### TASK TO COMPLETE:
Please go through the records below and return every line holding the word "TusB".

########

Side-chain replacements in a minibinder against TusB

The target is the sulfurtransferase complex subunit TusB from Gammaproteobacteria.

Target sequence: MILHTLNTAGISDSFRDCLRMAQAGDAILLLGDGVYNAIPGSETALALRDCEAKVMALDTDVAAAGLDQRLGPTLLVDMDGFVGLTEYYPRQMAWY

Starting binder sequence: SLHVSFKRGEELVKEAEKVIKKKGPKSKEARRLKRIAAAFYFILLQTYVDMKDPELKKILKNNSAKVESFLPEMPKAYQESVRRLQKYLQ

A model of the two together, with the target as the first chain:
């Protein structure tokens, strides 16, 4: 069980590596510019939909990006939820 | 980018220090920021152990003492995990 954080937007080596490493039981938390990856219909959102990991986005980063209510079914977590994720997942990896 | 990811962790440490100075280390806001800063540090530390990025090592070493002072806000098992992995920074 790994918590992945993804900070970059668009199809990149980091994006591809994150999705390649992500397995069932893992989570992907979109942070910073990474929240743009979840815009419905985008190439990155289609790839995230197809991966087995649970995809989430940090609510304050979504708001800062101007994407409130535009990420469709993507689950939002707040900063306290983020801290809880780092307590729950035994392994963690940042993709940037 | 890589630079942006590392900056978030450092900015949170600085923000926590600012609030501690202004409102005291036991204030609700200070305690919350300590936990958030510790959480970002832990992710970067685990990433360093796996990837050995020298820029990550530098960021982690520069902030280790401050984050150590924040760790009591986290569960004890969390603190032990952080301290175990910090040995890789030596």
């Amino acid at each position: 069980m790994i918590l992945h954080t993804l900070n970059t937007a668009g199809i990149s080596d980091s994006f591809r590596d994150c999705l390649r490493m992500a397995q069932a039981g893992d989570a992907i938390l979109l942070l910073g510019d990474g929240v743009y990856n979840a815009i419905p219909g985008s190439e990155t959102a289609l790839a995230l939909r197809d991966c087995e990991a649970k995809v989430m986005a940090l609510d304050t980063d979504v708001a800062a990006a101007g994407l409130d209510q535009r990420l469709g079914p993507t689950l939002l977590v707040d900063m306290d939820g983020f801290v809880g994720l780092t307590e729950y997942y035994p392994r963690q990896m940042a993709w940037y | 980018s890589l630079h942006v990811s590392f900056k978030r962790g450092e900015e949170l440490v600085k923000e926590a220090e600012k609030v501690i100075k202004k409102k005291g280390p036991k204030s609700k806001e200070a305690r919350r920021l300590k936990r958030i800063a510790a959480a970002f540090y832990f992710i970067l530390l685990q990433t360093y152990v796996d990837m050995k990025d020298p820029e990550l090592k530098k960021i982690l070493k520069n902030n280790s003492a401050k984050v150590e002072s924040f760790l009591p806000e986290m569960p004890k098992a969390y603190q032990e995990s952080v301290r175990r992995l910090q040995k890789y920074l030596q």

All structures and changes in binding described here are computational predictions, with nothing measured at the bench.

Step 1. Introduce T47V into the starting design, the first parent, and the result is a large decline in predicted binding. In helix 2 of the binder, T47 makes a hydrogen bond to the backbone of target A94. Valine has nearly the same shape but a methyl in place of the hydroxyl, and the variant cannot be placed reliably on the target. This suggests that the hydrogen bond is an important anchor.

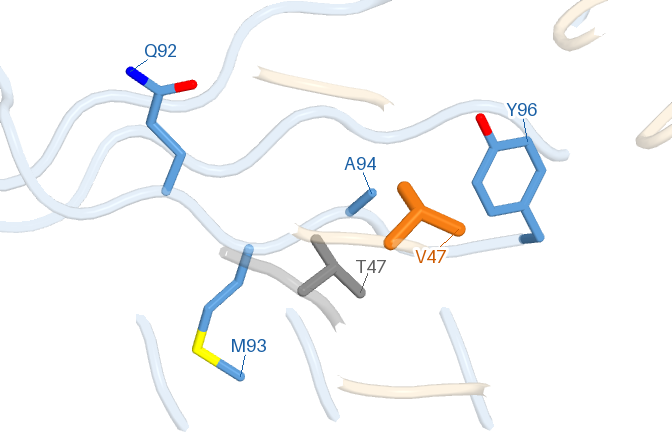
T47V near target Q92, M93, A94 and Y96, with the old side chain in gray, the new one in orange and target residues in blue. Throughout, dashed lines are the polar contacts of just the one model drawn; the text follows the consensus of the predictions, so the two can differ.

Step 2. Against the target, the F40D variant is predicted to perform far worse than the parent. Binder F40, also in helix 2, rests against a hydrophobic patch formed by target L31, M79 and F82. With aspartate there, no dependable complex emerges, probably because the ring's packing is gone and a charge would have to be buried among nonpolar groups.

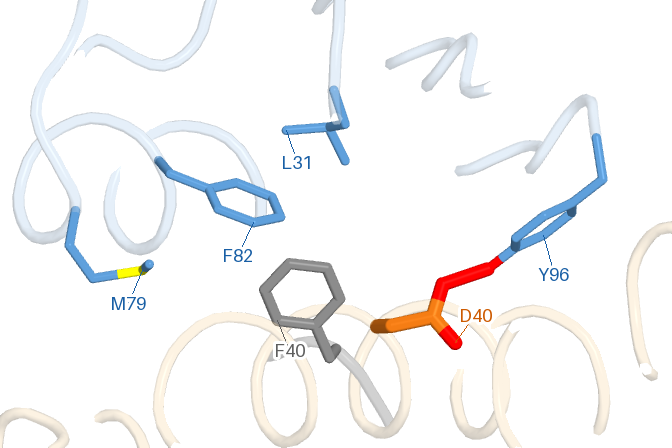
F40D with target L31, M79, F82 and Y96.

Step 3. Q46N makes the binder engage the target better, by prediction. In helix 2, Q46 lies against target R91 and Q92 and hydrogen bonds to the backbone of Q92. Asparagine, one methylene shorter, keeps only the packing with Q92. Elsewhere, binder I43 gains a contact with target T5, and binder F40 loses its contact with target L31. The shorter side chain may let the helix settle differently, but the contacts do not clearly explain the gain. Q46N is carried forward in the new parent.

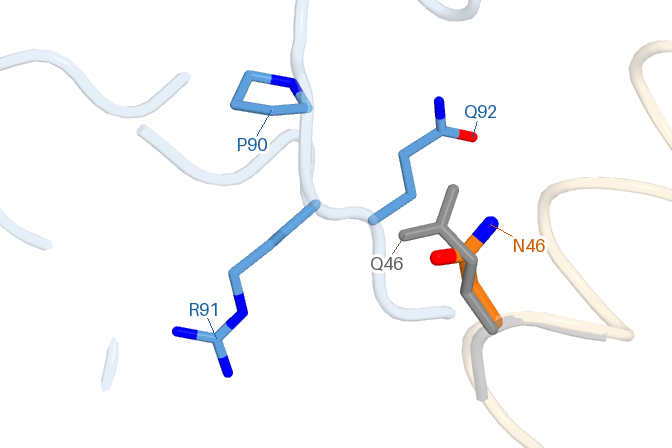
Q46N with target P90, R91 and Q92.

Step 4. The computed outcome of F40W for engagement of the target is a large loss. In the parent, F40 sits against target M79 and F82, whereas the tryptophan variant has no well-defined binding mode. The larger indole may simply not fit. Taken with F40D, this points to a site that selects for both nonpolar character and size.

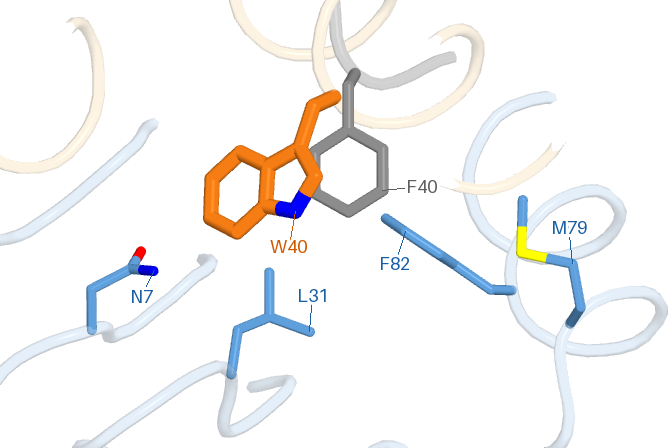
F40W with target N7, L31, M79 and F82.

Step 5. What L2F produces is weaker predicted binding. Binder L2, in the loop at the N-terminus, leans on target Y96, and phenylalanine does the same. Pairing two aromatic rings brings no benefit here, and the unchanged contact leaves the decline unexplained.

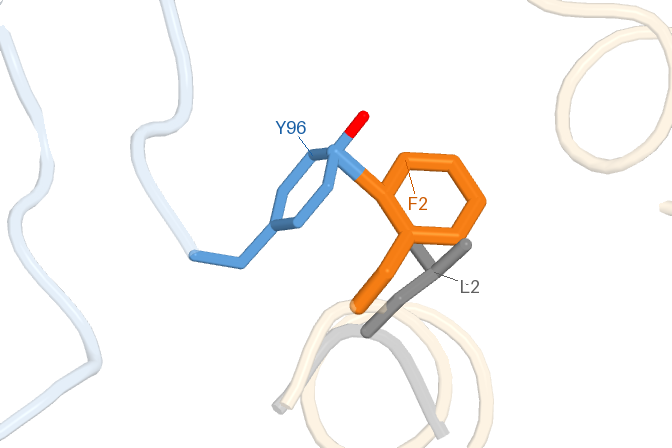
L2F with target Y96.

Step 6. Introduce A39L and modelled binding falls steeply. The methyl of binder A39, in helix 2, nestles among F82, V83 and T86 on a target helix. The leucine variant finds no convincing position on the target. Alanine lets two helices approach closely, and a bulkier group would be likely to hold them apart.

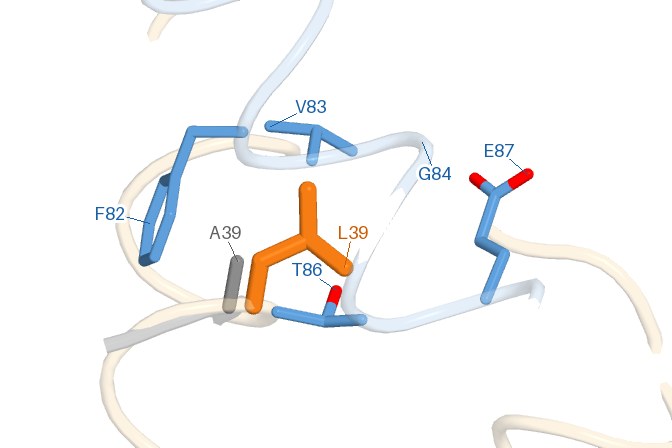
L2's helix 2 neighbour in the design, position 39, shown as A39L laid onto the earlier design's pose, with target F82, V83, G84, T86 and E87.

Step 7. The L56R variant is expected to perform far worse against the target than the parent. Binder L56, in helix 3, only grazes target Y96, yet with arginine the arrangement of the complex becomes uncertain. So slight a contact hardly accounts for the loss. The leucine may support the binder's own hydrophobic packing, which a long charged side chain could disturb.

########

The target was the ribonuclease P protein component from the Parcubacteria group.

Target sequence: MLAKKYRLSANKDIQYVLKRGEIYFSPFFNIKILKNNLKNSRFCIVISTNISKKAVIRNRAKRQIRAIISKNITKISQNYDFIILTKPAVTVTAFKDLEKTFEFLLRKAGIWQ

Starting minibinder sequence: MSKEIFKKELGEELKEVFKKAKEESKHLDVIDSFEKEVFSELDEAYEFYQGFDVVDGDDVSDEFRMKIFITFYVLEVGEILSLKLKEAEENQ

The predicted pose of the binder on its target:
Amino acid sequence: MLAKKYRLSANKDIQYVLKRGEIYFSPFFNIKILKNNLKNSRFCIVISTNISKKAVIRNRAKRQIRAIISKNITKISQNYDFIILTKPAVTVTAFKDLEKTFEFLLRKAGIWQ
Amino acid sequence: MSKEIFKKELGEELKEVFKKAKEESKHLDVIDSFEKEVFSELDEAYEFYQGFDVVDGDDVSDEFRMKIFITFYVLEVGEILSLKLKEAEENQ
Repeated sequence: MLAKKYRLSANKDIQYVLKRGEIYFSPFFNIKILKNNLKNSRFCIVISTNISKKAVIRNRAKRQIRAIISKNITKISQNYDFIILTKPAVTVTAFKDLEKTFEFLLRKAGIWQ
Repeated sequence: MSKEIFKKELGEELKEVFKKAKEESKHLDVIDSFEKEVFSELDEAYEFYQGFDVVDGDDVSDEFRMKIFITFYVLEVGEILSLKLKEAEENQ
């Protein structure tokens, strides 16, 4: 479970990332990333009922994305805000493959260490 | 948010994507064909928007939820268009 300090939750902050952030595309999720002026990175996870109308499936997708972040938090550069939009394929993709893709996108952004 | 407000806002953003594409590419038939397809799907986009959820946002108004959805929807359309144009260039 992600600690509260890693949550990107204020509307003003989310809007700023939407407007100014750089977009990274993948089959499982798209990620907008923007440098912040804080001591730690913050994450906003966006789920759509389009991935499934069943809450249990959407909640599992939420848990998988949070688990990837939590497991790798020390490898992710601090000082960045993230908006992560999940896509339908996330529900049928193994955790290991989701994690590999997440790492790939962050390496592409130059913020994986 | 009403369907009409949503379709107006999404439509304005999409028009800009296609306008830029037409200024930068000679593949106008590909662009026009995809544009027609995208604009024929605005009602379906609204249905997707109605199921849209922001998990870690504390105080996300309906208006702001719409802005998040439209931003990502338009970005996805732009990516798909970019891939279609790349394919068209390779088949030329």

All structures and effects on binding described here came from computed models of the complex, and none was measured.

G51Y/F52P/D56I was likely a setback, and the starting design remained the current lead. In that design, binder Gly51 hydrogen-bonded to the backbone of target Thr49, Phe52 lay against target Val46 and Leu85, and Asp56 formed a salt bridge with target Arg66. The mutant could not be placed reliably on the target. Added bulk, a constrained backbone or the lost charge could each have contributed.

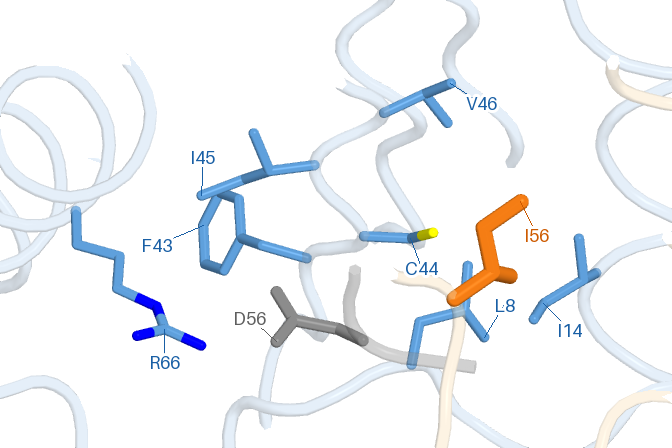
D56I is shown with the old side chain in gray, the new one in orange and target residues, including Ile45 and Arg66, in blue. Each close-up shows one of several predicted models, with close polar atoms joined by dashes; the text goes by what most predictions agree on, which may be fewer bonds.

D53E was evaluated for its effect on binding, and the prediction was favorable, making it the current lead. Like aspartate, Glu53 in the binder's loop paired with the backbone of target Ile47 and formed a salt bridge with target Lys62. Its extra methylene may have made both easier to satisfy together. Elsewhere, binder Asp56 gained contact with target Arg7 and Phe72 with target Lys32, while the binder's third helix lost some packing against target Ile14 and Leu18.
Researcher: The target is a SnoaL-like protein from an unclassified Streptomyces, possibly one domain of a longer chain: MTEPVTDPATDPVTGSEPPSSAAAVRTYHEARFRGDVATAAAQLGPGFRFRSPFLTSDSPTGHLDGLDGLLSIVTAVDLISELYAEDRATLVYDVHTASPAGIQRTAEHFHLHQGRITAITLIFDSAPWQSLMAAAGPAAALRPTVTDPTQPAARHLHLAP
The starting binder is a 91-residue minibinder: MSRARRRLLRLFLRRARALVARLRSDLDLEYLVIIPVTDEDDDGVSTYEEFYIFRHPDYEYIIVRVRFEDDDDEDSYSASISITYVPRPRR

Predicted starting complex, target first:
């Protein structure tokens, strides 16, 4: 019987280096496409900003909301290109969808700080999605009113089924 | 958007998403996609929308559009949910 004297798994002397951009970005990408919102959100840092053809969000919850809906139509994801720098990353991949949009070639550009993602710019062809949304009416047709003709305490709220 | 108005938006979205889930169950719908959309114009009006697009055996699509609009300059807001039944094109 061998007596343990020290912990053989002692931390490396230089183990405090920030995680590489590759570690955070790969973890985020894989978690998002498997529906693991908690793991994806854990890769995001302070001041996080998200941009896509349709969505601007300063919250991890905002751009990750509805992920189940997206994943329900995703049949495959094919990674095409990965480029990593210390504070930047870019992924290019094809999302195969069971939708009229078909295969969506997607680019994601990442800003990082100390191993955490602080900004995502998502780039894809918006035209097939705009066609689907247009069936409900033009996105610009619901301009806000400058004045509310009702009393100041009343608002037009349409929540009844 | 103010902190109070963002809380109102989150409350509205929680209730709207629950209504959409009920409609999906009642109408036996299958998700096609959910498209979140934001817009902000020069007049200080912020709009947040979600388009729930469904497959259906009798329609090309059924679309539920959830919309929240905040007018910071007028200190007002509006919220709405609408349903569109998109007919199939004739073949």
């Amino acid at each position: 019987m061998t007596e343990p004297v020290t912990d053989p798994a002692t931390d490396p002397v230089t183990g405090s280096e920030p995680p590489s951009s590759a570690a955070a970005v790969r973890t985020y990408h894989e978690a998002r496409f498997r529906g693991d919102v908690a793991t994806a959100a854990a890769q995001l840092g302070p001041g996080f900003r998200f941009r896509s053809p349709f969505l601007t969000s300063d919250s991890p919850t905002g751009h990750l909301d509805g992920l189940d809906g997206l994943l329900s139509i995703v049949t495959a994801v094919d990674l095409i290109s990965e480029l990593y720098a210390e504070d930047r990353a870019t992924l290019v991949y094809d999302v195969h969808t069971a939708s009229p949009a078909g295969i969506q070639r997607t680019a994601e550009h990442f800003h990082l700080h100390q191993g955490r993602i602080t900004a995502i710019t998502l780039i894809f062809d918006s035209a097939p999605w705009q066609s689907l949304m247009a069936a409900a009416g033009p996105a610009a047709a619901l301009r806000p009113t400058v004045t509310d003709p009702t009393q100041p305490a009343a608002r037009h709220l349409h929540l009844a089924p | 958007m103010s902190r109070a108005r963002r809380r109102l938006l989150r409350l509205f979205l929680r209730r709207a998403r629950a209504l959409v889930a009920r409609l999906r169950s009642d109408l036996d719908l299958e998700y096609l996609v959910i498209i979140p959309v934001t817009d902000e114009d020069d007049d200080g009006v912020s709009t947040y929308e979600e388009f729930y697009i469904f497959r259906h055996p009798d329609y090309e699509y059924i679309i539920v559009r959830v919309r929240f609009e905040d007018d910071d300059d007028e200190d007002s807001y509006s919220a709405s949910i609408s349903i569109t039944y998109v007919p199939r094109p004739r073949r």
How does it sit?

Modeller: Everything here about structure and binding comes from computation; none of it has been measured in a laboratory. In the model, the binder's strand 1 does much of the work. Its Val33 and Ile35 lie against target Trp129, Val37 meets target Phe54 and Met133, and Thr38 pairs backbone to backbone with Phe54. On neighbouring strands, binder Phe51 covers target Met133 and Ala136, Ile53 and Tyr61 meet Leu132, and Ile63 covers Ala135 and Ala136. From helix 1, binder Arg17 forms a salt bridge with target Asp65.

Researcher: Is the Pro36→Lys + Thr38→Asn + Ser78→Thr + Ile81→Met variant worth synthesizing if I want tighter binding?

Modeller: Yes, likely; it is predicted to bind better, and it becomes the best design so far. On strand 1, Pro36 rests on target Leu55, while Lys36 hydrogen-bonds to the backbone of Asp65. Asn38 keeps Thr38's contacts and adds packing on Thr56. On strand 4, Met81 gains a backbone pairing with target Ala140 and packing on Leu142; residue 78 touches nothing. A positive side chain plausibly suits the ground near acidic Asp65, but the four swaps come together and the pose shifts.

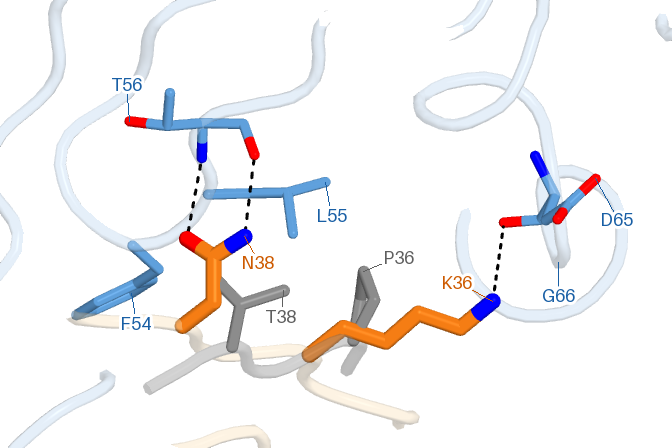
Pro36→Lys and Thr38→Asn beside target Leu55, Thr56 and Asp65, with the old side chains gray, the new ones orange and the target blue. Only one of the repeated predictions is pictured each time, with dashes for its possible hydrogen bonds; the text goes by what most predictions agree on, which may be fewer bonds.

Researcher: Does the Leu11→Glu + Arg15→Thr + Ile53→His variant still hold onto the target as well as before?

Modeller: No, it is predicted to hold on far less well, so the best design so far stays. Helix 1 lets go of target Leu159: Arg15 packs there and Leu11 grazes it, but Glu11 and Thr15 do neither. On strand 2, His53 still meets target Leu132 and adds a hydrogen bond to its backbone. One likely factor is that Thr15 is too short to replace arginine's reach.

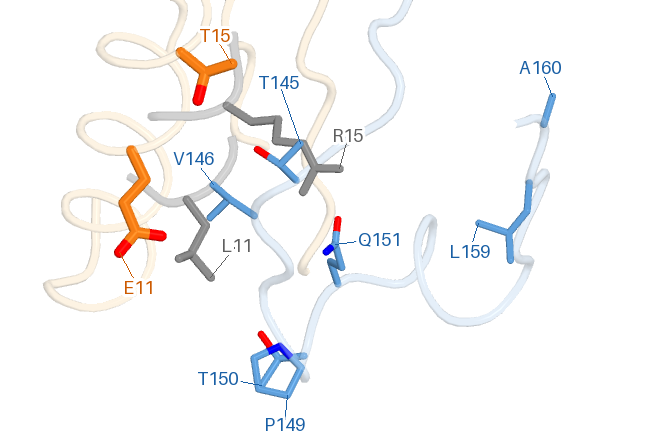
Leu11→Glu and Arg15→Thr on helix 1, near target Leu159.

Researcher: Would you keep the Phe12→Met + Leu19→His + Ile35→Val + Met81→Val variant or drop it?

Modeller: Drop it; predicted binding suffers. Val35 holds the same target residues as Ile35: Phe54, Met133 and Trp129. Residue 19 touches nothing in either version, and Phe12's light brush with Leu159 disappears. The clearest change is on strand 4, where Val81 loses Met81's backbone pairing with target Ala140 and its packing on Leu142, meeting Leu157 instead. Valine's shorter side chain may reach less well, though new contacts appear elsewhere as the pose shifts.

########

### ANSWER FOR THE TASK:
Side-chain replacements in a minibinder against TusB
The target is the sulfurtransferase complex subunit TusB from Gammaproteobacteria.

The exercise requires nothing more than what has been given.